Example: for the TSP (see section 2.3), where the algorithm is basically an extension of Adleman's method, it has been conservatively estimated that to compute a shortest route, given a start and end node, which visits each city just once in a 30 city, fully interconnected network will take several million years, even assuming a billion instructions executed per second.

Another issue involving DNA computation was pointed out by Adleman himself. The biological operations used in the experiments, are presented as an idealized model which assumes that all the operations are error-free. However, nucleotides (bases) degrade over time during separation, amplification, … Thus, there is an increasing error-proneness of DNA computations during biological operations, and the more strands there are the more chance there is that the result of the DNA computation is incorrect.

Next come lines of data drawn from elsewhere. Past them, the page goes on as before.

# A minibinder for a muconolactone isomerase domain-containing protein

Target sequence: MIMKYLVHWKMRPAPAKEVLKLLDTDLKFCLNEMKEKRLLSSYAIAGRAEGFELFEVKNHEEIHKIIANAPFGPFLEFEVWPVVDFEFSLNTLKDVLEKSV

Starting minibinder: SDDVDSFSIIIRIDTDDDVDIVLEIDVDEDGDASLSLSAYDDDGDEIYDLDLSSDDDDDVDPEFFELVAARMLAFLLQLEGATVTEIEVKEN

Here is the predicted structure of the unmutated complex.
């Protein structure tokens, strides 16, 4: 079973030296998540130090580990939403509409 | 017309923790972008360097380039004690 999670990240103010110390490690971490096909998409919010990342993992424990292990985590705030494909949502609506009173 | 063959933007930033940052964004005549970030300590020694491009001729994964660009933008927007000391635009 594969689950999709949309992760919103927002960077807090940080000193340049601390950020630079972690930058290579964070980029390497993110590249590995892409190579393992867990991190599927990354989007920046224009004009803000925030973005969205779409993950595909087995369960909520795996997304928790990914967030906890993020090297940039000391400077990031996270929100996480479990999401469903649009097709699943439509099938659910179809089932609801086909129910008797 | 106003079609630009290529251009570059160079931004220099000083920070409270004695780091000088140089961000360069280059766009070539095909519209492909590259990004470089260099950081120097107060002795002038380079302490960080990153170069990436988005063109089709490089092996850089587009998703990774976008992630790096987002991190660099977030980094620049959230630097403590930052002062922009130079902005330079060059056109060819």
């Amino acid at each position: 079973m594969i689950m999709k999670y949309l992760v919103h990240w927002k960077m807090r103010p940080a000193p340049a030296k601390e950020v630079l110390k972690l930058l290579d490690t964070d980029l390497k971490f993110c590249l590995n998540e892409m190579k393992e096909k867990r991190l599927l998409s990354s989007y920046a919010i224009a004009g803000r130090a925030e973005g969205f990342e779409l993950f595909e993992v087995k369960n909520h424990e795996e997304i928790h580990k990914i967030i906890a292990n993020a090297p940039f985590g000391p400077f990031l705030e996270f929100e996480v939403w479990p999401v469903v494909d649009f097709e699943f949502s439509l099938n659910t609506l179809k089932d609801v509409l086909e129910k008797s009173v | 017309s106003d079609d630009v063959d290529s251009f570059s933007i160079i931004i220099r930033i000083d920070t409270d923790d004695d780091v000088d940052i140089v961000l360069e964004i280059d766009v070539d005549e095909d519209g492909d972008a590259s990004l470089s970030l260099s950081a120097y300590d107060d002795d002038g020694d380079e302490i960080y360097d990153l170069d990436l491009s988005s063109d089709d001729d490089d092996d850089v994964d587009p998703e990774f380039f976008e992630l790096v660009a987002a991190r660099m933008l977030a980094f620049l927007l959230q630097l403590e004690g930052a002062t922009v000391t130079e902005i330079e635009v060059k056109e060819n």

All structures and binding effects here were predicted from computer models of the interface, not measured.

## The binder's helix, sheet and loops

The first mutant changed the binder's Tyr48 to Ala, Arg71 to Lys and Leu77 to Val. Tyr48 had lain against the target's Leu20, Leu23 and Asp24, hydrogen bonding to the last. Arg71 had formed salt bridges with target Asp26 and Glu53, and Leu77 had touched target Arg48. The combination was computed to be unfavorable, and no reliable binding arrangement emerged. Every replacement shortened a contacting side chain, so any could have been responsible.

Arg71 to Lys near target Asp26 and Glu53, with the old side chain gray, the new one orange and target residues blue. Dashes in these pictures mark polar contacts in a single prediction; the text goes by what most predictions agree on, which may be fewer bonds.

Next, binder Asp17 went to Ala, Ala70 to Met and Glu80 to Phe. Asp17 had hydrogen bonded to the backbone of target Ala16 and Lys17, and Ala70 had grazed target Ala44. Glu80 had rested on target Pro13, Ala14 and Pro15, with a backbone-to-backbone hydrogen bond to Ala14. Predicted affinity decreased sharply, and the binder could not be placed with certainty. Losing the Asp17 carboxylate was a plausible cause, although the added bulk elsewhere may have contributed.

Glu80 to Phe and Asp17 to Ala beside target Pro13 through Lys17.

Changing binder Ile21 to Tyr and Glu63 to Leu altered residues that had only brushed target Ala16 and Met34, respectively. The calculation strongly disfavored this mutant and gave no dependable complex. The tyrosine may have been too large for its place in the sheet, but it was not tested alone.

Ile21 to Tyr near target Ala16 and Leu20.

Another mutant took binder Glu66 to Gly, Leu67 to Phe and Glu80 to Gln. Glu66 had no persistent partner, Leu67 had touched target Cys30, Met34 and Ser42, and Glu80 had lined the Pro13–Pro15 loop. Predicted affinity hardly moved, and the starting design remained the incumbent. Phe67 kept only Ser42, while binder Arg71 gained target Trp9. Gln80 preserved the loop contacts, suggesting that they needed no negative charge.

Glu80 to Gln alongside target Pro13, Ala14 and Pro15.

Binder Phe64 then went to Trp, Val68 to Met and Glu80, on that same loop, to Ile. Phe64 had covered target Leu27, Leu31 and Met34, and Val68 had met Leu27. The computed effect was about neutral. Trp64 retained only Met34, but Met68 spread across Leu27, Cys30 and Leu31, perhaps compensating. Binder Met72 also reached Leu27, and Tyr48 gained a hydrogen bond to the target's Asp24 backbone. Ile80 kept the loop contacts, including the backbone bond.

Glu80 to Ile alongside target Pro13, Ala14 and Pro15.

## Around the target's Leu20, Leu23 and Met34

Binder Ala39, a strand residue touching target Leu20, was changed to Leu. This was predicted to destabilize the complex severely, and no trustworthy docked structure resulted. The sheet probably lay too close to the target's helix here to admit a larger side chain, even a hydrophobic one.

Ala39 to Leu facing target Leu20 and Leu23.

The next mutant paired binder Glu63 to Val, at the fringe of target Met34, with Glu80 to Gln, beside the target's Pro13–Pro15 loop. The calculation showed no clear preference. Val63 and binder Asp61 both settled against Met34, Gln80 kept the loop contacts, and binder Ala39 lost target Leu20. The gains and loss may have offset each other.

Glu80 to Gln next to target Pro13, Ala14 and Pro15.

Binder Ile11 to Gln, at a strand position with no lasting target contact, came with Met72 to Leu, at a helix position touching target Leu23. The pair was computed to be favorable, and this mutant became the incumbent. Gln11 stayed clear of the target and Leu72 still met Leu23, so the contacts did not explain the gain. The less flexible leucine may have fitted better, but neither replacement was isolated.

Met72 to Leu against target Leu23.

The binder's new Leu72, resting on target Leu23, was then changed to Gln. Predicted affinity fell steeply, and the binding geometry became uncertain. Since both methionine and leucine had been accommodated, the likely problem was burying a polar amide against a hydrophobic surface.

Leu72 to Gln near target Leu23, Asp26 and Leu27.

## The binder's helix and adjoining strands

As a result, several researchers (e.g. Amos et al., 1997) have concluded that the complexity aspects of DNA algorithms will limit their applicability. This conclusion, however, might be a little too voorbarig. It has already been shown that biological experiments can be used to vastly speed up many important computations, but there is great need for future research.

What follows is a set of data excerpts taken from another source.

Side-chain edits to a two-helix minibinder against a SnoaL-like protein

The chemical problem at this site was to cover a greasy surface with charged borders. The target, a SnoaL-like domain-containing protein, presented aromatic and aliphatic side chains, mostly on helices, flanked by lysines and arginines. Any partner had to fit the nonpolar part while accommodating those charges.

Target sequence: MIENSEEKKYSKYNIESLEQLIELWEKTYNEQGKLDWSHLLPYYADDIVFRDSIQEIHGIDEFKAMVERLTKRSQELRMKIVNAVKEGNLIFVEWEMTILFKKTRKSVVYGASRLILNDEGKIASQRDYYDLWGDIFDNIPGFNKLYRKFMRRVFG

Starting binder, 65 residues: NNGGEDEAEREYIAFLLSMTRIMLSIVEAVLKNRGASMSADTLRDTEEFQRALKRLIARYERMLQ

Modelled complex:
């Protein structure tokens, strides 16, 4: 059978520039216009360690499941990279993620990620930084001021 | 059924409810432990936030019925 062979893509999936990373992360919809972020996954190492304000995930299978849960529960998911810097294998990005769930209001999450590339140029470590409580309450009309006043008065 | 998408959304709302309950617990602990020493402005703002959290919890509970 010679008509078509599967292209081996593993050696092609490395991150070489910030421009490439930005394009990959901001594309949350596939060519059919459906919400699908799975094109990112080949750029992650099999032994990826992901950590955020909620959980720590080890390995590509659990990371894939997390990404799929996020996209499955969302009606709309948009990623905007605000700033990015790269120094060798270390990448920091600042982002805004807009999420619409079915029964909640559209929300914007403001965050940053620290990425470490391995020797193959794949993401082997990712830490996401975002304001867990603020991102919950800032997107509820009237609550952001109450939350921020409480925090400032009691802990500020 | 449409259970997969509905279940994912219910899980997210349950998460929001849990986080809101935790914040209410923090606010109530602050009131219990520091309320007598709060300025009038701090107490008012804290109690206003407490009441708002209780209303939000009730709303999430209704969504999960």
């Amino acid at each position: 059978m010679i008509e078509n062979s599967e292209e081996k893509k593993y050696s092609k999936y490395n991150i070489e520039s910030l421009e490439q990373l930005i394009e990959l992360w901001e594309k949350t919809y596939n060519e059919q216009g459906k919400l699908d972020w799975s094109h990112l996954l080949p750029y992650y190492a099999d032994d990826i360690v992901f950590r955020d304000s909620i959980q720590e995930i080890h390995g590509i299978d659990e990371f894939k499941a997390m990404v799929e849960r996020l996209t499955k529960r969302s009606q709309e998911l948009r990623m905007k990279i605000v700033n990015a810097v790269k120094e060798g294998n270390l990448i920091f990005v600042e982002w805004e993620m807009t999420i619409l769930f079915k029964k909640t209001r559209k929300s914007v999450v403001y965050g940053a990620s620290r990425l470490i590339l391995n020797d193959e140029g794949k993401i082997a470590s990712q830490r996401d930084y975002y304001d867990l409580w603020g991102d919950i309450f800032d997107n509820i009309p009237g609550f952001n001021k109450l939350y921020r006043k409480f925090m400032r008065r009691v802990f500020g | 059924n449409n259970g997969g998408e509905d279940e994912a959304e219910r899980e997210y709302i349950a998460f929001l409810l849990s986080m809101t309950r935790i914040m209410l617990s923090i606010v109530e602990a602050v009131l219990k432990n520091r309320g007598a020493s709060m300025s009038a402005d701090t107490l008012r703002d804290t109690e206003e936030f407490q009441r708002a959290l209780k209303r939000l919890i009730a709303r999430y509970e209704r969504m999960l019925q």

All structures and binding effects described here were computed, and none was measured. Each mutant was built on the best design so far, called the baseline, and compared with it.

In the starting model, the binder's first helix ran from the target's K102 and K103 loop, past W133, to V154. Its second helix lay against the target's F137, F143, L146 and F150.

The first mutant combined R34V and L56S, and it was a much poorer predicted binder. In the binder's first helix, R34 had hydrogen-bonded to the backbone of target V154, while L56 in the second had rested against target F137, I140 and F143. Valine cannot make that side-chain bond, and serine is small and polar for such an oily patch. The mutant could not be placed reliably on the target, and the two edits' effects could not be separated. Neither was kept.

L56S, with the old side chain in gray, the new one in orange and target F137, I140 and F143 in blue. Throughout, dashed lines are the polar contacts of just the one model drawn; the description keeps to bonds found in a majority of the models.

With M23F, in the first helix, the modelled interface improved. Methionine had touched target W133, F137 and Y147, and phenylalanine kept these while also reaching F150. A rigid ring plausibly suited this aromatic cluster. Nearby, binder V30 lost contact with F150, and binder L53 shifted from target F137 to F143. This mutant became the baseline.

Current research in DNA computing uses DNA as a data structure ('representational DNA'), but any algorithm which only assumes manual manipulation of data representations is unlikely to fare well in terms of time taken to produce a result. Thus, the issue is whether all the steps involved in algorithms for manipulating representational DNA can themselves be 'automated'.

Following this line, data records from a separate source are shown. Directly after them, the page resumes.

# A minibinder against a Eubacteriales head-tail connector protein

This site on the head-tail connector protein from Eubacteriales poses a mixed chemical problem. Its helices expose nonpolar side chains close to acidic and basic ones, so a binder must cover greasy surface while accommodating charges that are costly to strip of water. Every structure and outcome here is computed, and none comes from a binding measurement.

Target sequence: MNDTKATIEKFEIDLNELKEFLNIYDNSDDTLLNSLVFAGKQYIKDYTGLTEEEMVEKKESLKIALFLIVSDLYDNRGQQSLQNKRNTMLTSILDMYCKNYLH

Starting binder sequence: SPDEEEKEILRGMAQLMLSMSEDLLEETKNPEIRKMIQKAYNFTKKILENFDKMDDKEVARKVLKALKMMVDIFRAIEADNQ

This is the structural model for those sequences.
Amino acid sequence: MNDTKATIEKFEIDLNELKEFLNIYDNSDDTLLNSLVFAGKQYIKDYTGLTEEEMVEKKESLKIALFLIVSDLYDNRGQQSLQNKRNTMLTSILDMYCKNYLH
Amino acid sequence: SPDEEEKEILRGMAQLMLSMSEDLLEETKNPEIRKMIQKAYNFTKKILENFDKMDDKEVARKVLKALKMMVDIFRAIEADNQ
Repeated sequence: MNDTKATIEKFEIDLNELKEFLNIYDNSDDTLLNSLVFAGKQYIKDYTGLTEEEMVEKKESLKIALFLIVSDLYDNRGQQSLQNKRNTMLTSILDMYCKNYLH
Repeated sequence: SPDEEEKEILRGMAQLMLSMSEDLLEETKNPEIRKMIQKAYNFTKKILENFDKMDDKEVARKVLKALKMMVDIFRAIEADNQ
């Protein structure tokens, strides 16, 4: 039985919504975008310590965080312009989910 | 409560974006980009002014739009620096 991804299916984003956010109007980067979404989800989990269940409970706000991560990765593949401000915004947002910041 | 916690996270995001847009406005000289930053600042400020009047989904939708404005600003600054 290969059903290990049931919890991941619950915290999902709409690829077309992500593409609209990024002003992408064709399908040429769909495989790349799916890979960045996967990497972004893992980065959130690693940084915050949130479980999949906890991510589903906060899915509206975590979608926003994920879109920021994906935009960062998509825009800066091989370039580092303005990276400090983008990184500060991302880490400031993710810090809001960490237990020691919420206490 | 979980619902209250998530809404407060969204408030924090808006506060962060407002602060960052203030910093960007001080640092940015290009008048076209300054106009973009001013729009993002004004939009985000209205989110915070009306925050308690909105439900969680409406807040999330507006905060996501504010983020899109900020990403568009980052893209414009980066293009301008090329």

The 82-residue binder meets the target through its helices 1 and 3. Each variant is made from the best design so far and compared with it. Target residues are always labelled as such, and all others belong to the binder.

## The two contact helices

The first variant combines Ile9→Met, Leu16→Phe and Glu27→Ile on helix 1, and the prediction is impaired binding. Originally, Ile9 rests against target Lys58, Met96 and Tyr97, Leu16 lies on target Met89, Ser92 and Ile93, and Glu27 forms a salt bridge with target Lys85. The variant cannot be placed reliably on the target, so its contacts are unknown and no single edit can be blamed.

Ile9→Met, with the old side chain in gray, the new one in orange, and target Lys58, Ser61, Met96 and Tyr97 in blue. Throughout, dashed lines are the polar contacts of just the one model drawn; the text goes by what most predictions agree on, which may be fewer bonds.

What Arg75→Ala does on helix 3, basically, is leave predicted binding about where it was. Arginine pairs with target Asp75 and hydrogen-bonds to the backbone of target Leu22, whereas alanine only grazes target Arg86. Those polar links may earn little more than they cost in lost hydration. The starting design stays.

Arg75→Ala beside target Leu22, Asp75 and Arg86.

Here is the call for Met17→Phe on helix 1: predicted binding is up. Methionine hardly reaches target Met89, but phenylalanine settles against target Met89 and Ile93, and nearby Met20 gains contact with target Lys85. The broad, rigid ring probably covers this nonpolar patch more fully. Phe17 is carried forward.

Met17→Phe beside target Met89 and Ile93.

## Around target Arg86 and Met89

Automated DNA can be achieved:

by encoding algorithmic processes (those normally achieved through human intervention) as executable DNA strands which, when transcribed into RNA and mapped onto enzymes within the test tube, can manipulate the representational DNA

by introducing ready-made enzymes from outside to be combined in the same test tube as the representational DNA, so that operations currently executed manually outside the test tube take place within the test tube.

These two processes are roughly similar to those cellular processes in which a cell's DNA produces proteins and enzymes for use by itself (intracellular), and by other cells (extracellular), respectively.

Thus, it is proposed that new DNA algorithms, resembling in vivo processes in which the initial data pool need not contain every possible final answer, are needed.

Furthermore, because of the huge information storage capacity of DNA (1 mmol of DNA can encode 2 gigabytes of information), there is a need for rapid and accurate data acces to take advantage of the massive parallelism. It is suggested that an automatic device is needed to accelerate readout and take advantage of the massive parallelism.